9. Addiction beckoned me into subtle surrender and soon enough I became my addiction’s adamant defender. “Mind your business!” I’d yell to concerned friends and family, when in my heart I truly wanted to be free.

8. Addiction was a bad habit that crept in slowly over time and completely took control of my mind. How had I gone from a star student to someone who would make choices that were nowhere near prudent?

7. Addiction tried to kill me, but I knew it never could truly fulfill me. The high was only temporary, my drug of choice would swoop in like a fairy… granting my every wish and desire until I floated higher and higher.

6. Addiction was a phony friend; but thank goodness addiction didn’t win in the end. It whispered softly, “you can trust me, “I said, “No, I want to be free!”

5. Recovery wasn’t just a matter of time, I had to be deliberate, but I was almost certain that I’d lose my mind. The uncontrollable urges the deep and dark desire; it was like my soul was set on fire.

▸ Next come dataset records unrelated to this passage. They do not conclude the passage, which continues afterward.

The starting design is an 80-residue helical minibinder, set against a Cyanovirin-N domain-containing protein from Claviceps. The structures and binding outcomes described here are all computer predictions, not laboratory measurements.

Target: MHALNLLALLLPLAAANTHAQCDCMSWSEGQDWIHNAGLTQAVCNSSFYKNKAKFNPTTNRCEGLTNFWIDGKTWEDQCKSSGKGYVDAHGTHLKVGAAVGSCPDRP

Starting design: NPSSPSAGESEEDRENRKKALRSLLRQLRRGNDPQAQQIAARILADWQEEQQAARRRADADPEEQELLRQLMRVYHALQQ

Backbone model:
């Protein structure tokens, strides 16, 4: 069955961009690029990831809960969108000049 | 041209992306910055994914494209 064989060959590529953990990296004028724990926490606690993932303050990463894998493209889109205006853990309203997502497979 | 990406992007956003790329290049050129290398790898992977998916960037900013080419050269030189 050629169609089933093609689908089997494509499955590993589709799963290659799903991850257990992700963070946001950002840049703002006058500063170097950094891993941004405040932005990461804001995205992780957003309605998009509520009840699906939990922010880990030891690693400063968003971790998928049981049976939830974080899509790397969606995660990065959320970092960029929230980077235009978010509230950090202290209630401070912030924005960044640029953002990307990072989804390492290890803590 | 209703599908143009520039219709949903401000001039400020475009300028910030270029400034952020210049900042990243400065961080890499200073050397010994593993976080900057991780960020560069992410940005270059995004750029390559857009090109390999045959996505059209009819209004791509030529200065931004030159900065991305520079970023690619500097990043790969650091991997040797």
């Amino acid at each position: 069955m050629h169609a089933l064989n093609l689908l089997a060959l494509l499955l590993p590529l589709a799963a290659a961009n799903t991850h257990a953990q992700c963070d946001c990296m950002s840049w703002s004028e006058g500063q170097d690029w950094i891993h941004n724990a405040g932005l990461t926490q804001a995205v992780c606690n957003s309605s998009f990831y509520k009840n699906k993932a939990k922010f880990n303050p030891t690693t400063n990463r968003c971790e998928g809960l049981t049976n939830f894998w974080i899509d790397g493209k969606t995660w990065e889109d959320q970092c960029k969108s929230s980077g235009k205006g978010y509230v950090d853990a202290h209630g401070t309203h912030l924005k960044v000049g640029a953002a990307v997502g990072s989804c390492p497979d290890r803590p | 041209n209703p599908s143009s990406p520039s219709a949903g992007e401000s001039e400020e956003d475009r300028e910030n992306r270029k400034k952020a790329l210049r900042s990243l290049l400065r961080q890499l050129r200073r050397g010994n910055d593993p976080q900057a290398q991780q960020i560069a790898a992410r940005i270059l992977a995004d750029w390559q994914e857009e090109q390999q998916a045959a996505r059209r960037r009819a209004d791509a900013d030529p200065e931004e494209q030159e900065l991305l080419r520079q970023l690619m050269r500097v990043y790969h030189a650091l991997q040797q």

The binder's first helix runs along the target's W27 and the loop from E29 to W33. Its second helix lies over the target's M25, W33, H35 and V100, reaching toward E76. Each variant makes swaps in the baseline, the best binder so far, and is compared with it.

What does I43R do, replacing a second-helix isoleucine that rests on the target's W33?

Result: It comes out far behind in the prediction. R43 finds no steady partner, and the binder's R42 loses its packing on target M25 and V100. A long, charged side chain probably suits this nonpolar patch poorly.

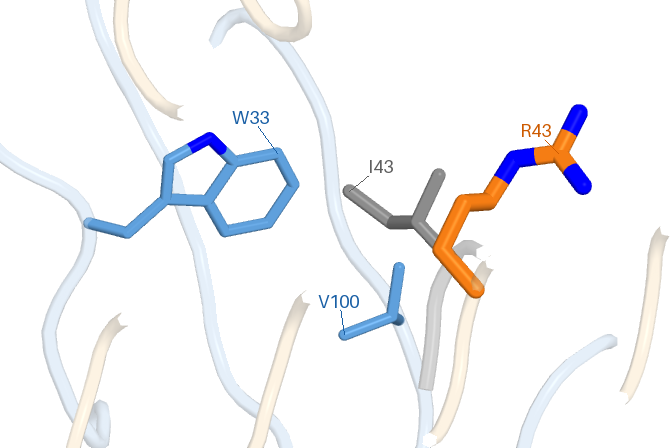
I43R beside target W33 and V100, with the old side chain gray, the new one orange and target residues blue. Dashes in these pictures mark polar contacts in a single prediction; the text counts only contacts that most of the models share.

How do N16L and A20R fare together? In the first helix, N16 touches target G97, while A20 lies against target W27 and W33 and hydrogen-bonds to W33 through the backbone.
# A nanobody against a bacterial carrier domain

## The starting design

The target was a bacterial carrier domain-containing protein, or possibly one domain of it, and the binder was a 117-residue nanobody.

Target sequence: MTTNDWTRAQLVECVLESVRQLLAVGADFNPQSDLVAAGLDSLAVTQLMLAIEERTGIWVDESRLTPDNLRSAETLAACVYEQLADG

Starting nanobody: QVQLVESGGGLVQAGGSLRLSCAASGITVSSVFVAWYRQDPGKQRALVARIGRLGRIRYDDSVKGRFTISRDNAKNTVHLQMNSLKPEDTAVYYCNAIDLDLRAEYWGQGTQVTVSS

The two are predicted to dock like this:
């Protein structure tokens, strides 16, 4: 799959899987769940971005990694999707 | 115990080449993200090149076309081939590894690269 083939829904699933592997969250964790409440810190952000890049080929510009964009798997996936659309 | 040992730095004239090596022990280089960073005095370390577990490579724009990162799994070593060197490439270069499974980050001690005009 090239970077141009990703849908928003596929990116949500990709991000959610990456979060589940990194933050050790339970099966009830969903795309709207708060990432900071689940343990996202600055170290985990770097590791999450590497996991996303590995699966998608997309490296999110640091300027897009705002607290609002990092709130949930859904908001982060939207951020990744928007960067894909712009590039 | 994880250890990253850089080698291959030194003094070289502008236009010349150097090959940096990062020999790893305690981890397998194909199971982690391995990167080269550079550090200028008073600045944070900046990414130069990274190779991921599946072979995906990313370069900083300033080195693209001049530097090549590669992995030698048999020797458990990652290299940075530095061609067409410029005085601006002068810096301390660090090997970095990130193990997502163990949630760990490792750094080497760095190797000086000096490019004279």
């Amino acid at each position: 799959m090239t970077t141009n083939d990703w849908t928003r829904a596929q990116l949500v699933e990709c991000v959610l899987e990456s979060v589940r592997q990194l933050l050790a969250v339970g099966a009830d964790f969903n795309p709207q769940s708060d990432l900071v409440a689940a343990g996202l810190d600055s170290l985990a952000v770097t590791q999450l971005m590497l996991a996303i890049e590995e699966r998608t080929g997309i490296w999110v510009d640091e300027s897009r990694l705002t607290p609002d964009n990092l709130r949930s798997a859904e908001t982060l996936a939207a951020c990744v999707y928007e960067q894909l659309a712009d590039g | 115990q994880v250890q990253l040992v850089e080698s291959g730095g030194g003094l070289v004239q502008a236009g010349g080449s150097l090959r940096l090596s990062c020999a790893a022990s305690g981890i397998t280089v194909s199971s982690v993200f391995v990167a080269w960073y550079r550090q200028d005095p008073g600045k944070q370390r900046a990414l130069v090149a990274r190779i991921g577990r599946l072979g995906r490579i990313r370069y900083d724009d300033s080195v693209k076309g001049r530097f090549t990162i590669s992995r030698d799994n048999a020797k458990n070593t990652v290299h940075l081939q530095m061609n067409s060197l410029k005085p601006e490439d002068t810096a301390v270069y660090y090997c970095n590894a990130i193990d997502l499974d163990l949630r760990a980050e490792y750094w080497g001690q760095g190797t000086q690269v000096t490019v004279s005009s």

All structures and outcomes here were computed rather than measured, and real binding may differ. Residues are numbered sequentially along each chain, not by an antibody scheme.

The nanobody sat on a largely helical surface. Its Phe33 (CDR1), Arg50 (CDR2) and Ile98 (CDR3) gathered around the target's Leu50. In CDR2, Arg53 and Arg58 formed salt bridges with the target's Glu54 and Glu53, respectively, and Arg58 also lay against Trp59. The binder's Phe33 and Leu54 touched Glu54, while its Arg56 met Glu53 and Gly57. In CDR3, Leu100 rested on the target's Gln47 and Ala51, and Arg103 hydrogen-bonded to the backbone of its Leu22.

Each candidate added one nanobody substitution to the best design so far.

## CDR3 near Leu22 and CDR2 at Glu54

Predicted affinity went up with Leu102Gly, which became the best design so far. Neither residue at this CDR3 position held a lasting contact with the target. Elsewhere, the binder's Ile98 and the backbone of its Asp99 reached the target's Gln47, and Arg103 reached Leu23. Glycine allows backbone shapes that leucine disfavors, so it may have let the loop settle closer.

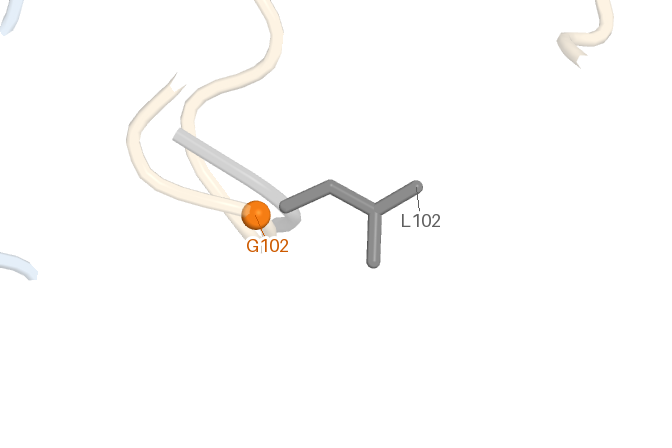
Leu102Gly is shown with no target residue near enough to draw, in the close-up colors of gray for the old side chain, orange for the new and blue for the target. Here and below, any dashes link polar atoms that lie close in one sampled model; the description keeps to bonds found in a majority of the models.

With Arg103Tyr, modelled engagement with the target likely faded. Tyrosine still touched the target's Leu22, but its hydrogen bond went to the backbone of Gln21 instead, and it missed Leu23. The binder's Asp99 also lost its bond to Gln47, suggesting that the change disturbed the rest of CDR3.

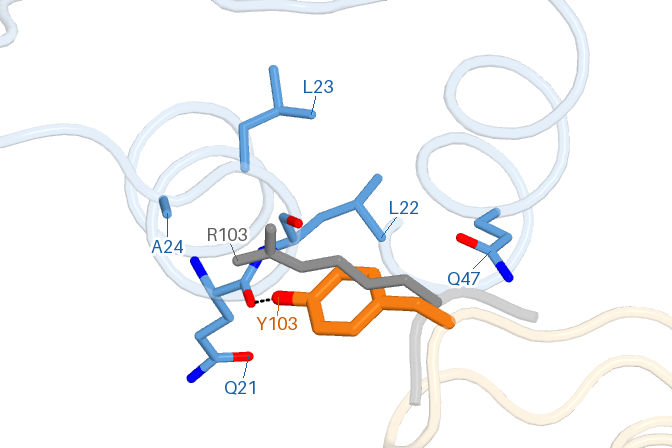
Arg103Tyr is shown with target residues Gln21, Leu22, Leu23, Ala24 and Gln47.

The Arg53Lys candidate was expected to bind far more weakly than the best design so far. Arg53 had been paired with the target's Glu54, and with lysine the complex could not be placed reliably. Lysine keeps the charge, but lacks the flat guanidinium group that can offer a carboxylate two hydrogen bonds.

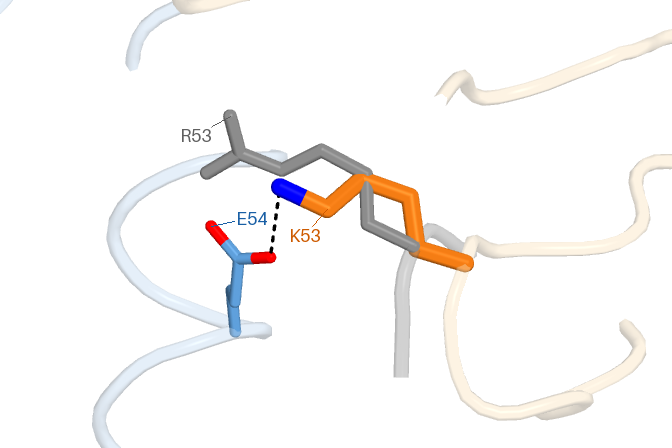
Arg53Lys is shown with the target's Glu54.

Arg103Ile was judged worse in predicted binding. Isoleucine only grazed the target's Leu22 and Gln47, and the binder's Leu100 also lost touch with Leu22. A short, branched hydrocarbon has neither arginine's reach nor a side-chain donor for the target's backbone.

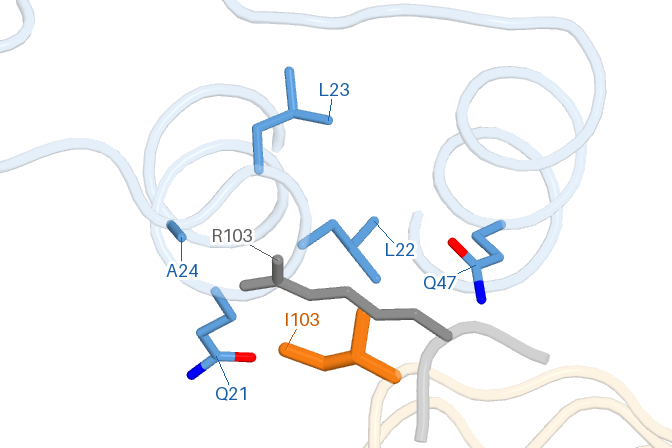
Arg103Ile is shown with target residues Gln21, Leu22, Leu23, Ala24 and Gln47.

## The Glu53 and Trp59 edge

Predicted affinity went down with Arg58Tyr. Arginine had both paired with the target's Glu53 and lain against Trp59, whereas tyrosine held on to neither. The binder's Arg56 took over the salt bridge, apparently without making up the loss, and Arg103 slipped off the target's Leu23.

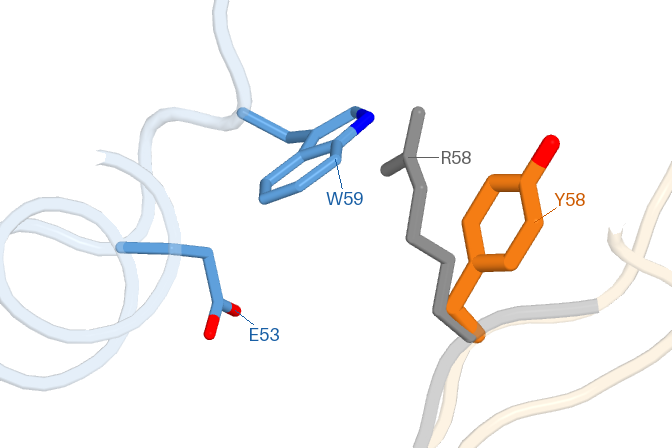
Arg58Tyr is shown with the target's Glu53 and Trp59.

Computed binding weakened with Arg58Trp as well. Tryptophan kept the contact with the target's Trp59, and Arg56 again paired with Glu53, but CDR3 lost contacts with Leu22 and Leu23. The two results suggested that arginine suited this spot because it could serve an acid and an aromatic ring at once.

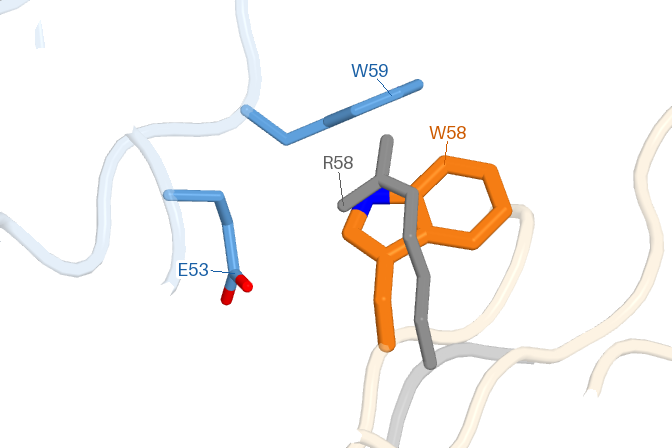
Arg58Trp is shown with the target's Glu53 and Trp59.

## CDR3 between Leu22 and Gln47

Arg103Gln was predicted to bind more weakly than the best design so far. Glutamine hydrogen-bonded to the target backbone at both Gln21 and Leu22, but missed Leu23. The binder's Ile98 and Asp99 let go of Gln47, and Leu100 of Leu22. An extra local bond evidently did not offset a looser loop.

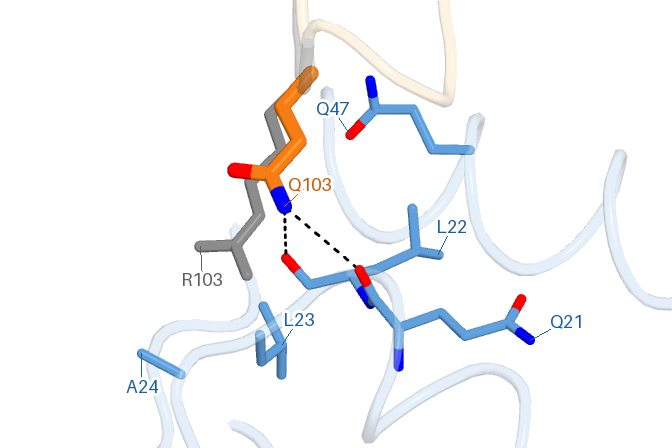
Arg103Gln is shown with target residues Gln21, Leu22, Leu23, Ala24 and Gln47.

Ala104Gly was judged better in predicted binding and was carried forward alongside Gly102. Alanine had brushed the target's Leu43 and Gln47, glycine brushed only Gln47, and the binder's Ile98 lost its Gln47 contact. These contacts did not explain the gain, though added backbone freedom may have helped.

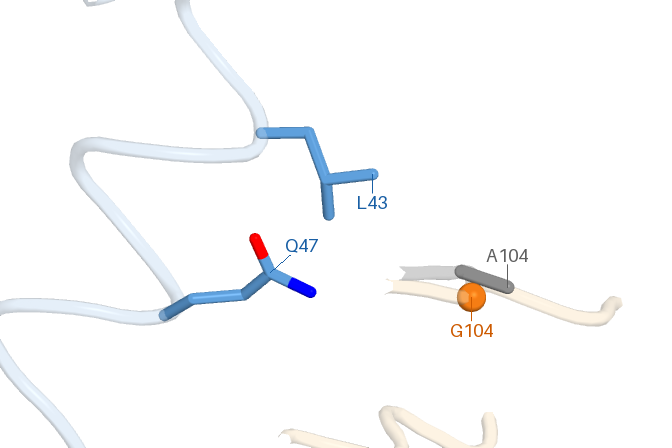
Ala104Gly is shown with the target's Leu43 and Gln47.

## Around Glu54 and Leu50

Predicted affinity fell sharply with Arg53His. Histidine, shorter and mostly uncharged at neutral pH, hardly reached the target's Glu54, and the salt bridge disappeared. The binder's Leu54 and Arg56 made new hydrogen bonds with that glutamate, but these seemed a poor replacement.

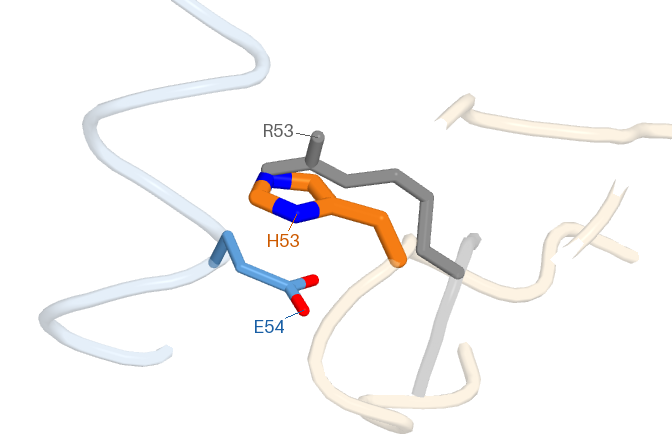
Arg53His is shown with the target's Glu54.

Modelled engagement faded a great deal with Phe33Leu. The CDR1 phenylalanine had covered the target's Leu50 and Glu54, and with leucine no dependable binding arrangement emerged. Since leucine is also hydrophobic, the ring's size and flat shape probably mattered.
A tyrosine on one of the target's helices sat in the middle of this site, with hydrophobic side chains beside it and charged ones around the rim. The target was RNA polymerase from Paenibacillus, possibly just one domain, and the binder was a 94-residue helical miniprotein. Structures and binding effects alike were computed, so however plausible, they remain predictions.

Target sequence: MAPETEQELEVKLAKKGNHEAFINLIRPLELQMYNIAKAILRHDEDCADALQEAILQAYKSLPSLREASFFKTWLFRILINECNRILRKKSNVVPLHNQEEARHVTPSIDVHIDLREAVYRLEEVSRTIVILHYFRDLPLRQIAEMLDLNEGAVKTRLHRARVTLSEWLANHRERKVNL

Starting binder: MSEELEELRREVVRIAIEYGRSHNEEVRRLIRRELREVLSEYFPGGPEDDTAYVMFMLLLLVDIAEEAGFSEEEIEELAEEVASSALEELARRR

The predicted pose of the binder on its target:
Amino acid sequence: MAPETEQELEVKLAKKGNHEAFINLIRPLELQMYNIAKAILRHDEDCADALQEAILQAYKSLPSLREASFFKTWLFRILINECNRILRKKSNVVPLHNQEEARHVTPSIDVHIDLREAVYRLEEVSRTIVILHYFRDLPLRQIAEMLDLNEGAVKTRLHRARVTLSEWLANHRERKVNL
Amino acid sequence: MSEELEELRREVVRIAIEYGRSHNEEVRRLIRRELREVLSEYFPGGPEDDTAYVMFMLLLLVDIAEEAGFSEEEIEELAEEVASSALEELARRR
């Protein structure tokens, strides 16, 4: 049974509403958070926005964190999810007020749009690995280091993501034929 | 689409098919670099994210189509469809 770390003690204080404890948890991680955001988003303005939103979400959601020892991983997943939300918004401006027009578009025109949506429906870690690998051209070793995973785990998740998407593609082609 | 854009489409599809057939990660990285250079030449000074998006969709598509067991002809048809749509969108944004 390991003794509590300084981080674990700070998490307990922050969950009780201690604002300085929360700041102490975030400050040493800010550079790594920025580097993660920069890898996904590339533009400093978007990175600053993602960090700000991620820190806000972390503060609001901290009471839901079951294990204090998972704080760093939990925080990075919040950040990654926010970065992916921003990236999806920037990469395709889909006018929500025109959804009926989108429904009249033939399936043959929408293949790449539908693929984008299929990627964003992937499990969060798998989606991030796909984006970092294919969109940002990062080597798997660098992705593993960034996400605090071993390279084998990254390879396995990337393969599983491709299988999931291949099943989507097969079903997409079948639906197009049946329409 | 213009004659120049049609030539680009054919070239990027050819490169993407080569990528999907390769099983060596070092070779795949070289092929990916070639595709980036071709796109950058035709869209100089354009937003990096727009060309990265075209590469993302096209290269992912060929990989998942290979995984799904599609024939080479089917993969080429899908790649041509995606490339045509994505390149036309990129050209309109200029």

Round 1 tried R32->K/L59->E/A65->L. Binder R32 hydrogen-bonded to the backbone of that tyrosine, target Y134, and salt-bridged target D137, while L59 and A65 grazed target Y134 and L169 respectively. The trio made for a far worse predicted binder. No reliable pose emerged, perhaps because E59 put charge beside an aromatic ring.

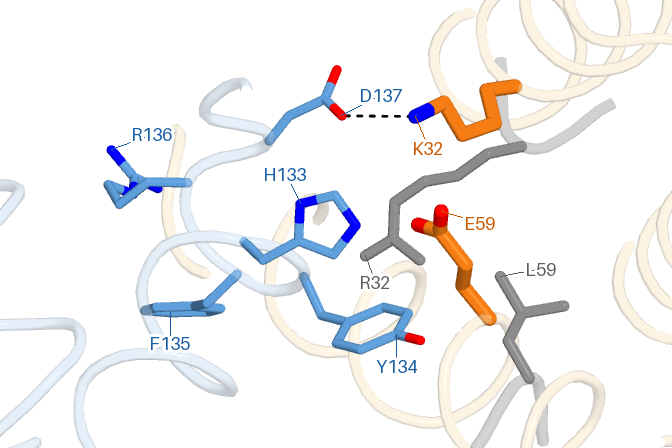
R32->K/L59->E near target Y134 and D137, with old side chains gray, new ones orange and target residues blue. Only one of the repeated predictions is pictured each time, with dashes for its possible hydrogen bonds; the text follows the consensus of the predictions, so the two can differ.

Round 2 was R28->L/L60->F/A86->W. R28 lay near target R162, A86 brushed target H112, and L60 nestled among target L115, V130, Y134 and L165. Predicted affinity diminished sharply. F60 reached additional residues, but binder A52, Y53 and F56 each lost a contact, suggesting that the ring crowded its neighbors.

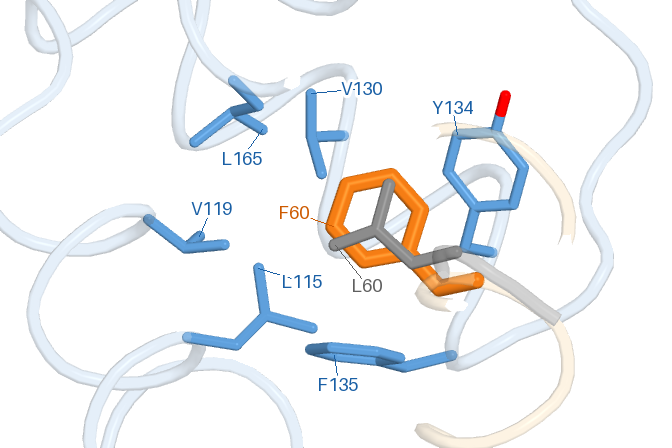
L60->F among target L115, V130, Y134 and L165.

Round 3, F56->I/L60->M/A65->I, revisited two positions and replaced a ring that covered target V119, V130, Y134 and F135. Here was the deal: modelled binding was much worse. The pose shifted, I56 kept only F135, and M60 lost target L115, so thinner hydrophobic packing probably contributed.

4. Recovery was a long and hard road, just as many who walked before me have foretold. I thought I’d never make it, but I resolved to break it.

3. Recovery meant taking it day be day, even when I couldn’t clearly see the way. I struggled to find hope in each and every moment, recovery would be mine but I had to own it.

2. Recovery was slow and surreal, but in my heart I began to feel. It was as if a new person had emerged, someone who was no longer living on the verge, of letting go and giving up.

1. Recovery finally happened for me, my latter days have been greater than my former can’t you see. Addiction is just a part of my story; and I’m so thankful it didn’t destroy me.